====== DATA SECTION

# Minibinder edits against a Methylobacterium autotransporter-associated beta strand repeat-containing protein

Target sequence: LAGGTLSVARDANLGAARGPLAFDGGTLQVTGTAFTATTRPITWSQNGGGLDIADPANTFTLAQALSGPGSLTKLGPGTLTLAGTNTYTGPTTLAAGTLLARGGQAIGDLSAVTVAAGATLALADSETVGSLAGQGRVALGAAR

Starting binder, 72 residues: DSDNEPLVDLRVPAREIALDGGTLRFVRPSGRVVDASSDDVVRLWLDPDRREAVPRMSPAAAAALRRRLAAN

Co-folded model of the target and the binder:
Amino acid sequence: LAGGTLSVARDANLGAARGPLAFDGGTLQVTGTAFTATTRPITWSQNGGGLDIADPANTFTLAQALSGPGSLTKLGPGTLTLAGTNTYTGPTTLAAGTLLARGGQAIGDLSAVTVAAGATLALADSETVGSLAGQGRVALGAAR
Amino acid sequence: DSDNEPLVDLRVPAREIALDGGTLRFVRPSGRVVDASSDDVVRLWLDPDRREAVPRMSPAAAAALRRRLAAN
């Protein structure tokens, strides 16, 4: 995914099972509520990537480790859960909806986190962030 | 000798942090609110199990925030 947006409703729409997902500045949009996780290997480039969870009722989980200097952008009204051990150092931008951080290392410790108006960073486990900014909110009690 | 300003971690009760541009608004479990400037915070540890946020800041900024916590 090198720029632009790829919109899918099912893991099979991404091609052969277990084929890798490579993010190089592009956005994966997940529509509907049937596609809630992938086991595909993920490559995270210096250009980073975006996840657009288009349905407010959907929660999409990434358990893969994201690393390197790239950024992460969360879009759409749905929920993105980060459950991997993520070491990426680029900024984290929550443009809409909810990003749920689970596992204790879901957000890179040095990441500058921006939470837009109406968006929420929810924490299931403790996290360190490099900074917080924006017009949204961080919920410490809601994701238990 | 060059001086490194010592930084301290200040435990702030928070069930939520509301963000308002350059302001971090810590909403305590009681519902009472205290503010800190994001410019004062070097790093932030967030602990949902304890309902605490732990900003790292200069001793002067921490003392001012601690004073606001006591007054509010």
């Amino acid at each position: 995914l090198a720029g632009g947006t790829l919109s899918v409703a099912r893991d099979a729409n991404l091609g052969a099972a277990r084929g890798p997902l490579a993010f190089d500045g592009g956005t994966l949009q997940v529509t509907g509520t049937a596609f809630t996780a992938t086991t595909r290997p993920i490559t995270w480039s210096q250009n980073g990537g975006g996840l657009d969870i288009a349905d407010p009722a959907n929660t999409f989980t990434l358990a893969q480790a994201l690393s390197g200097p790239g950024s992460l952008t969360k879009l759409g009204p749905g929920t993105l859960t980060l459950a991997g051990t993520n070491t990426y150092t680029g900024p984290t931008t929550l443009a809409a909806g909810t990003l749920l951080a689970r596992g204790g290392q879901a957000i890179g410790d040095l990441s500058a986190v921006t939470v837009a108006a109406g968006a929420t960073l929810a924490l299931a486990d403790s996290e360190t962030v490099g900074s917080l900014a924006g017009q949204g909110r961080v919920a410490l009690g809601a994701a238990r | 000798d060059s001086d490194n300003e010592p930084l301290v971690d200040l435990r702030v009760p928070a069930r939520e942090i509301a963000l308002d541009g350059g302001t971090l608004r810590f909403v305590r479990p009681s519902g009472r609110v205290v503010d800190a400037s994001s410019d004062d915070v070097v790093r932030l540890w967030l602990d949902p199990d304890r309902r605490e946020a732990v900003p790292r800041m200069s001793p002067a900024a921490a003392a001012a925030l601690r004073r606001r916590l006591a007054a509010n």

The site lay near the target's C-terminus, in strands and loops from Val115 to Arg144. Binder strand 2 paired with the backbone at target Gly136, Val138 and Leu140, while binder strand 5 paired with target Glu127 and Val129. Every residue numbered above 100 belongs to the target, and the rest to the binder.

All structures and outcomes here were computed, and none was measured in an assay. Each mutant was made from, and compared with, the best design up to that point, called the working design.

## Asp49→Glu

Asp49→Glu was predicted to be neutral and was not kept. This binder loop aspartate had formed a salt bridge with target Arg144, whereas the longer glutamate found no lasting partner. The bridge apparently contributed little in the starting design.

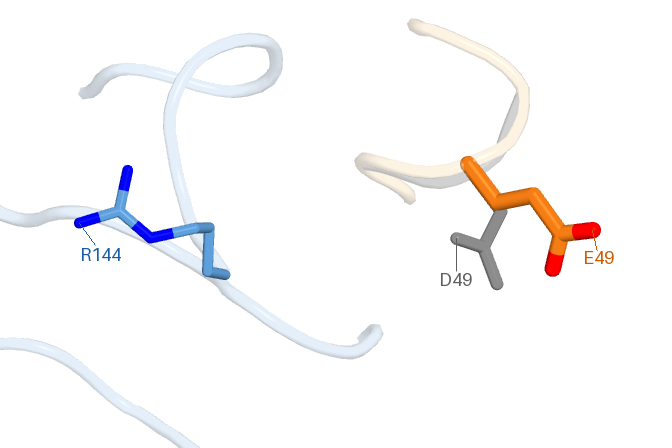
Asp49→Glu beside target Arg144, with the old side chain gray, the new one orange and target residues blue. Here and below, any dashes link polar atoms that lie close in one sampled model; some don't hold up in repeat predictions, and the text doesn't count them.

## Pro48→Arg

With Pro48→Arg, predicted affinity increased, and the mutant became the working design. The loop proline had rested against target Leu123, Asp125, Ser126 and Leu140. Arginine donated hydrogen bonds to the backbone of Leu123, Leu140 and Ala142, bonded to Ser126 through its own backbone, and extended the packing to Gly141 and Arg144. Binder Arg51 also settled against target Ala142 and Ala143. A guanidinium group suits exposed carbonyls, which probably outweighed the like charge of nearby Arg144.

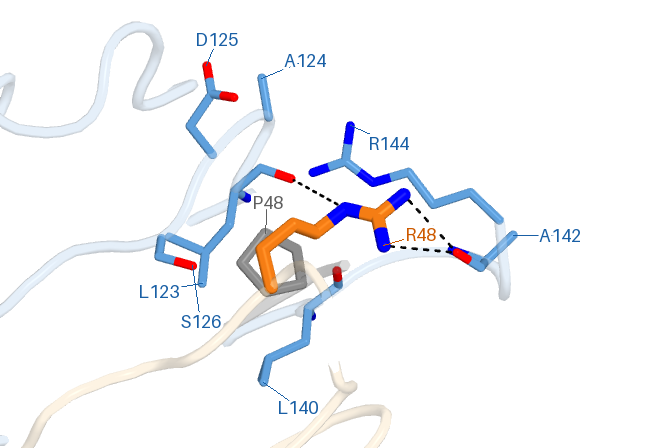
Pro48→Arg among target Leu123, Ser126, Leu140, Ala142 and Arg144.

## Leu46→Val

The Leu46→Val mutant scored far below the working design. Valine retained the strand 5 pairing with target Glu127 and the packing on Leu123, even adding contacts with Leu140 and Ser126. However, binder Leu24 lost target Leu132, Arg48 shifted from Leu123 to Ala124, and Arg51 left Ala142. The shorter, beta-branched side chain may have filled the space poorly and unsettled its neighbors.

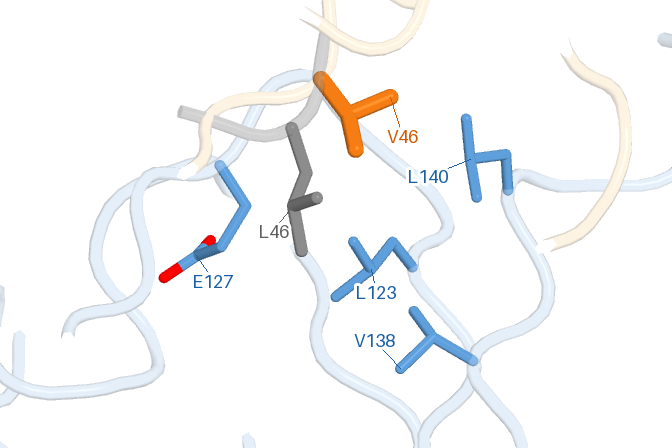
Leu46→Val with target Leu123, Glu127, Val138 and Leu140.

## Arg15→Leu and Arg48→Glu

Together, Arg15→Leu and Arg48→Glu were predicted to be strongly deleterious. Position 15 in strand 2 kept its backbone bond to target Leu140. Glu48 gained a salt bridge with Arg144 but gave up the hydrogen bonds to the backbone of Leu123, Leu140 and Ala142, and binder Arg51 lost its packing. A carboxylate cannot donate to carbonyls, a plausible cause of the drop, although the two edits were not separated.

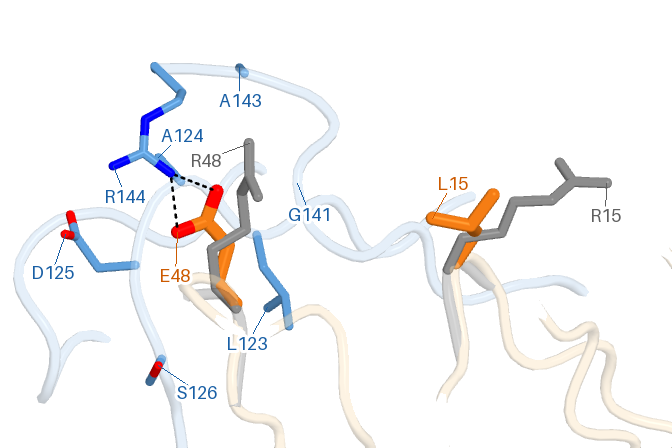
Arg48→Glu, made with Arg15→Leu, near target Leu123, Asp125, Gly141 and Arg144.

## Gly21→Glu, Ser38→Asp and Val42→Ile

============

ASSIGNED TASK -
Please transcribe exactly the part of the records that opens with the line containing "Pro48→Arg among target" and closes with the line containing "## Arg15→Leu and Arg48→Glu", both ends included, and leave out the pictures.

SOLUTION -
Pro48→Arg among target Leu123, Ser126, Leu140, Ala142 and Arg144.

## Leu46→Val

The Leu46→Val mutant scored far below the working design. Valine retained the strand 5 pairing with target Glu127 and the packing on Leu123, even adding contacts with Leu140 and Ser126. However, binder Leu24 lost target Leu132, Arg48 shifted from Leu123 to Ala124, and Arg51 left Ala142. The shorter, beta-branched side chain may have filled the space poorly and unsettled its neighbors.

Leu46→Val with target Leu123, Glu127, Val138 and Leu140.

## Arg15→Leu and Arg48→Glu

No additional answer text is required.